The list of managed replay buffers.

replay_mode property

replay_mode: str

The resolved replay mode ("shared" or "per_env").

buffer_swap class-attribute instance-attribute

buffer_swap = set_replay_buffers

shared classmethod

shared(env: Env, replay_buffer: ReplayBuffer, **kwargs: Any) -> 'ReplayBufferCollectionWrapper'

Create a wrapper in shared mode with a single replay buffer.

per_env classmethod

per_env(env: Env, replay_buffers: Sequence[ReplayBuffer], **kwargs: Any) -> 'ReplayBufferCollectionWrapper'

Create a wrapper in per‑env mode with one buffer per slot.

reset

reset(*args: Any, mask: Optional[BArrayType] = None, seed: Optional[int] = None, **kwargs: Any) -> Tuple[ContextType, ObsType, Dict[str, Any]]

step

step(action: ActType) -> Tuple[ObsType, Union[SupportsFloat, BArrayType], Union[bool, BArrayType], Union[bool, BArrayType], Dict[str, Any]]

reset_async

reset_async(*args: Any, mask: Optional[BArrayType] = None, seed: Optional[int] = None, **kwargs: Any) -> None

reset_wait

reset_wait() -> Tuple[ContextType, ObsType, Dict[str, Any]]

step_async

step_async(action: ActType) -> None

step_wait

step_wait() -> Tuple[ObsType, Union[SupportsFloat, BArrayType], Union[bool, BArrayType], Union[bool, BArrayType], Dict[str, Any]]

set_replay_buffers

set_replay_buffers(replay_buffers: Union[ReplayBuffer, Sequence[ReplayBuffer]], *, replay_mode: Optional[Literal['auto', 'shared', 'per_env']] = None, require_same_space: bool = True, allow_mid_episode: bool = False, finalize_old_segments: bool = False, dump_old: bool = False) -> List[ReplayBuffer]

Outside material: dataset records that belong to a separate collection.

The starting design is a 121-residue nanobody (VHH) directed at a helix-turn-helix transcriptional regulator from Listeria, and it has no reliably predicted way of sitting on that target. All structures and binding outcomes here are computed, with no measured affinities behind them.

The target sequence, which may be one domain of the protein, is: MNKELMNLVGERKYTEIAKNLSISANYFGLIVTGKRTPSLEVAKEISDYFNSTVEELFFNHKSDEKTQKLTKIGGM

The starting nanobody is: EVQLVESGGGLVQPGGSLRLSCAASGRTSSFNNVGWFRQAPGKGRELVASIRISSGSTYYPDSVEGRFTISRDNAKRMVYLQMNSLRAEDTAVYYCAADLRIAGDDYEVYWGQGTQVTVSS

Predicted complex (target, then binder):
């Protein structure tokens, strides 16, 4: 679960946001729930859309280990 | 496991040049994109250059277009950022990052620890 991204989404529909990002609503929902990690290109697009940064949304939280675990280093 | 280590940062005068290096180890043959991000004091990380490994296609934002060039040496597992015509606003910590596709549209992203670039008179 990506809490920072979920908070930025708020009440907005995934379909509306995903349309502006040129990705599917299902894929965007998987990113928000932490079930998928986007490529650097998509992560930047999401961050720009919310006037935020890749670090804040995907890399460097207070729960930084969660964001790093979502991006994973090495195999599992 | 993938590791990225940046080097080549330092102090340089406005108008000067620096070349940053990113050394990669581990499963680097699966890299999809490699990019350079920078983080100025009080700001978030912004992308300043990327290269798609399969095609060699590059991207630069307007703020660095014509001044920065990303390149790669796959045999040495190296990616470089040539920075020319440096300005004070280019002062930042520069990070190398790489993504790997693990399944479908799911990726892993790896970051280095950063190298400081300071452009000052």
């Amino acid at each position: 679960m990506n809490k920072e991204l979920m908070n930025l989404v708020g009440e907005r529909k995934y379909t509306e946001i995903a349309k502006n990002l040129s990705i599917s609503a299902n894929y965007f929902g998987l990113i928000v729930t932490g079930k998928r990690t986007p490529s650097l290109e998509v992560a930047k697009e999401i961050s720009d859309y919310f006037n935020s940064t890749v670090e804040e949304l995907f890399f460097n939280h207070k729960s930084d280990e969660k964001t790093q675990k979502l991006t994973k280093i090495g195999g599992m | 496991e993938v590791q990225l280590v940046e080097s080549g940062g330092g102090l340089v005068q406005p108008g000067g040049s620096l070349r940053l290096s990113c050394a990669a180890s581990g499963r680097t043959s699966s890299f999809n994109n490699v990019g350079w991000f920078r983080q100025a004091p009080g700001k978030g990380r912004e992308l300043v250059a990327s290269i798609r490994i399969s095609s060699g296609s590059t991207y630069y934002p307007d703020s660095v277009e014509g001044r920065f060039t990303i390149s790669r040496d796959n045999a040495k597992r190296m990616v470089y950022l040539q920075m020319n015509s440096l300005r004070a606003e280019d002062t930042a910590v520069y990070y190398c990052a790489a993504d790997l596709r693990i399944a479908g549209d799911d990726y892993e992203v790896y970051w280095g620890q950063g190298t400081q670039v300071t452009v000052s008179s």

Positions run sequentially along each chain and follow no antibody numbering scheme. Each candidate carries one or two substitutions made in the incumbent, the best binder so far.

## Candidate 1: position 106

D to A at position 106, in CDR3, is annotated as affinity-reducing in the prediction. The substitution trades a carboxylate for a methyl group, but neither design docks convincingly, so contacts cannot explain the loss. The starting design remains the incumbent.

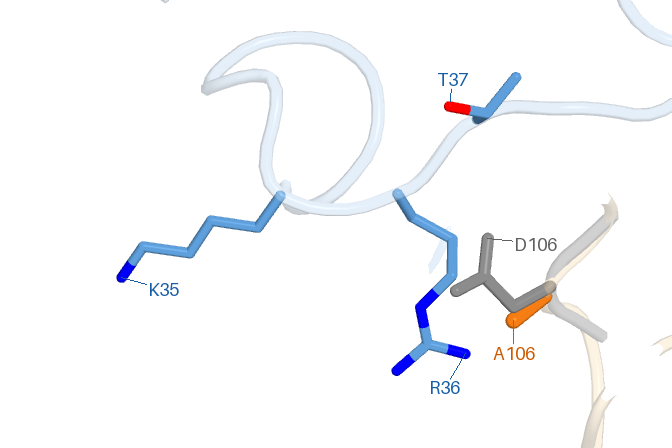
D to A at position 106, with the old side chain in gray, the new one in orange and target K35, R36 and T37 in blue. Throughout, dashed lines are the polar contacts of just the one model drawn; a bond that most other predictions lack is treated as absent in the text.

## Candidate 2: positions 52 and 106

Swap the replay buffer(s) without rebuilding the wrapper.

Parameters

replay_buffers : ReplayBuffer | Sequence[ReplayBuffer] The new replay buffer(s) to use. replay_mode : "auto", "shared", "per_env", or None If provided, change the replay mode. If None, keep the current mode. require_same_space : bool If True, the new buffers must have the same single_space as the old buffers. Default is True. allow_mid_episode : bool If True, allow swapping even if this splits an episode across old/new buffers. Default is False. finalize_old_segments : bool If True, close any open segments in the old buffers before swapping. Default is False. dump_old : bool If True, dump the old buffers before swapping. Requires dump_path to be set. Only does this safely after segment finalization where needed. Default is False.

Returns

List[ReplayBuffer] The old replay buffer(s) that were replaced.

Raises

ValueError If the new buffers don't match the expected layout or space. RuntimeError If there are open segments and allow_mid_episode and finalize_old_segments are both False.